--- Given information Enclosed Below ---
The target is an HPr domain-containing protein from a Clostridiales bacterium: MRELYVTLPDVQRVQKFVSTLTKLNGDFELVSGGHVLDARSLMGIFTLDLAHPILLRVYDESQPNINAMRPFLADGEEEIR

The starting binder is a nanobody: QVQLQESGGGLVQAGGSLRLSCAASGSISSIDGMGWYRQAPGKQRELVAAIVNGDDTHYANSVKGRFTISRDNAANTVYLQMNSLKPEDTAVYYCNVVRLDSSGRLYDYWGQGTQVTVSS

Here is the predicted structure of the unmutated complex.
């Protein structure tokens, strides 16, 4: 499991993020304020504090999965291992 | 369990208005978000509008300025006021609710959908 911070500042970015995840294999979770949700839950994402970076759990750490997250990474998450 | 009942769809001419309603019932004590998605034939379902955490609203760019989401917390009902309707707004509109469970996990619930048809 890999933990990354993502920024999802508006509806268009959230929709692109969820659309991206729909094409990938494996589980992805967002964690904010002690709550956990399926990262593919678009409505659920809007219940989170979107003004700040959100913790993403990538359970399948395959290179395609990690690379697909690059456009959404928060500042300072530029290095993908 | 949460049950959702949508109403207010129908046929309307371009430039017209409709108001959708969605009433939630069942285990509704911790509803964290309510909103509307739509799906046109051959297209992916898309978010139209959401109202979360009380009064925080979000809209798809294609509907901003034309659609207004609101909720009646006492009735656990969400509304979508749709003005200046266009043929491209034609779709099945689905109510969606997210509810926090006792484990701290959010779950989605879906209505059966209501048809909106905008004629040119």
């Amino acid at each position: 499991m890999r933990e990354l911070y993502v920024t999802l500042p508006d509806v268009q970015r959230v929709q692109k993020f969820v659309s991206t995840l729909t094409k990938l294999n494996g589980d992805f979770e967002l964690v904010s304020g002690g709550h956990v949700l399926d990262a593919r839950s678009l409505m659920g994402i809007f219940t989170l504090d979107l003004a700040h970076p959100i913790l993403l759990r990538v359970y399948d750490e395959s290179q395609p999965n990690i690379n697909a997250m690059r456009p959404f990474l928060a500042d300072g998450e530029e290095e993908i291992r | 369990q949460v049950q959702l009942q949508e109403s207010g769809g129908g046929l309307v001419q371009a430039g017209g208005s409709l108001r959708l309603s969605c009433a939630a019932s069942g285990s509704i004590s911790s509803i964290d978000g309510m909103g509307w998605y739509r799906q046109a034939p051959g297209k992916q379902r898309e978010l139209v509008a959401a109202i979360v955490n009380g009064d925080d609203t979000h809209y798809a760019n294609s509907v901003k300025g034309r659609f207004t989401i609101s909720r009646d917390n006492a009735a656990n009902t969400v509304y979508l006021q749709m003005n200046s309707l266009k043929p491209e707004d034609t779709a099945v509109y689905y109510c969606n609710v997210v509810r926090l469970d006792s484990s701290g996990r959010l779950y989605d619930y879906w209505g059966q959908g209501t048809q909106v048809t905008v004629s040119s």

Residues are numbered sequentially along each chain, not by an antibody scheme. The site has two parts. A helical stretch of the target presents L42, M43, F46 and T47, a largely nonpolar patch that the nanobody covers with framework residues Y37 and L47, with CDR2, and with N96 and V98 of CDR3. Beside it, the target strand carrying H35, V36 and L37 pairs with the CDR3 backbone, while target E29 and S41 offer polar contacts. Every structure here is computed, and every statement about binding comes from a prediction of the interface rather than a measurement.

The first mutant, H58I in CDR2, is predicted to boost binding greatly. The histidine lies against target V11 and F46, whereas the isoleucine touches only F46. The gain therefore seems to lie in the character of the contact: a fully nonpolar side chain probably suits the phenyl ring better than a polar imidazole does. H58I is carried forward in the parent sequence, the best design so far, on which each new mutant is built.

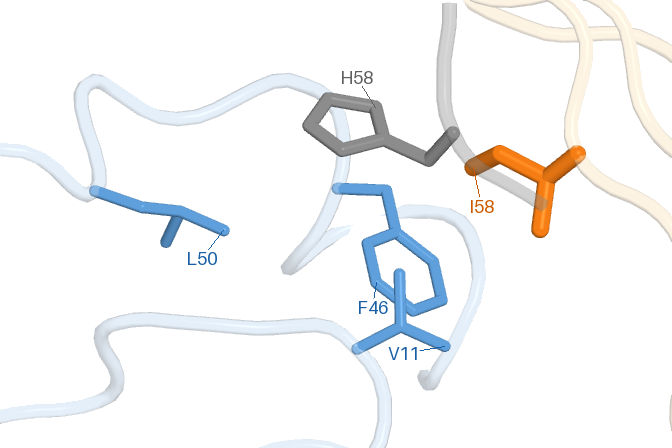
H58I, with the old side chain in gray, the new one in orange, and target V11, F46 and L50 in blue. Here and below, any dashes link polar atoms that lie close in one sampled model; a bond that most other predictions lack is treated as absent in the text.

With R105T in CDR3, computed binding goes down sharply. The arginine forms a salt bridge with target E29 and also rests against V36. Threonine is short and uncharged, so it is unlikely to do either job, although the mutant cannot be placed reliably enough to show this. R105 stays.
--- End of Enclosed Given information ---
* What to do *
Copy each line of the listing in which the word "computed" can be found.

* Solution for this problem *
Residues are numbered sequentially along each chain, not by an antibody scheme. The site has two parts. A helical stretch of the target presents L42, M43, F46 and T47, a largely nonpolar patch that the nanobody covers with framework residues Y37 and L47, with CDR2, and with N96 and V98 of CDR3. Beside it, the target strand carrying H35, V36 and L37 pairs with the CDR3 backbone, while target E29 and S41 offer polar contacts. Every structure here is computed, and every statement about binding comes from a prediction of the interface rather than a measurement.
With R105T in CDR3, computed binding goes down sharply. The arginine forms a salt bridge with target E29 and also rests against V36. Threonine is short and uncharged, so it is unlikely to do either job, although the mutant cannot be placed reliably enough to show this. R105 stays.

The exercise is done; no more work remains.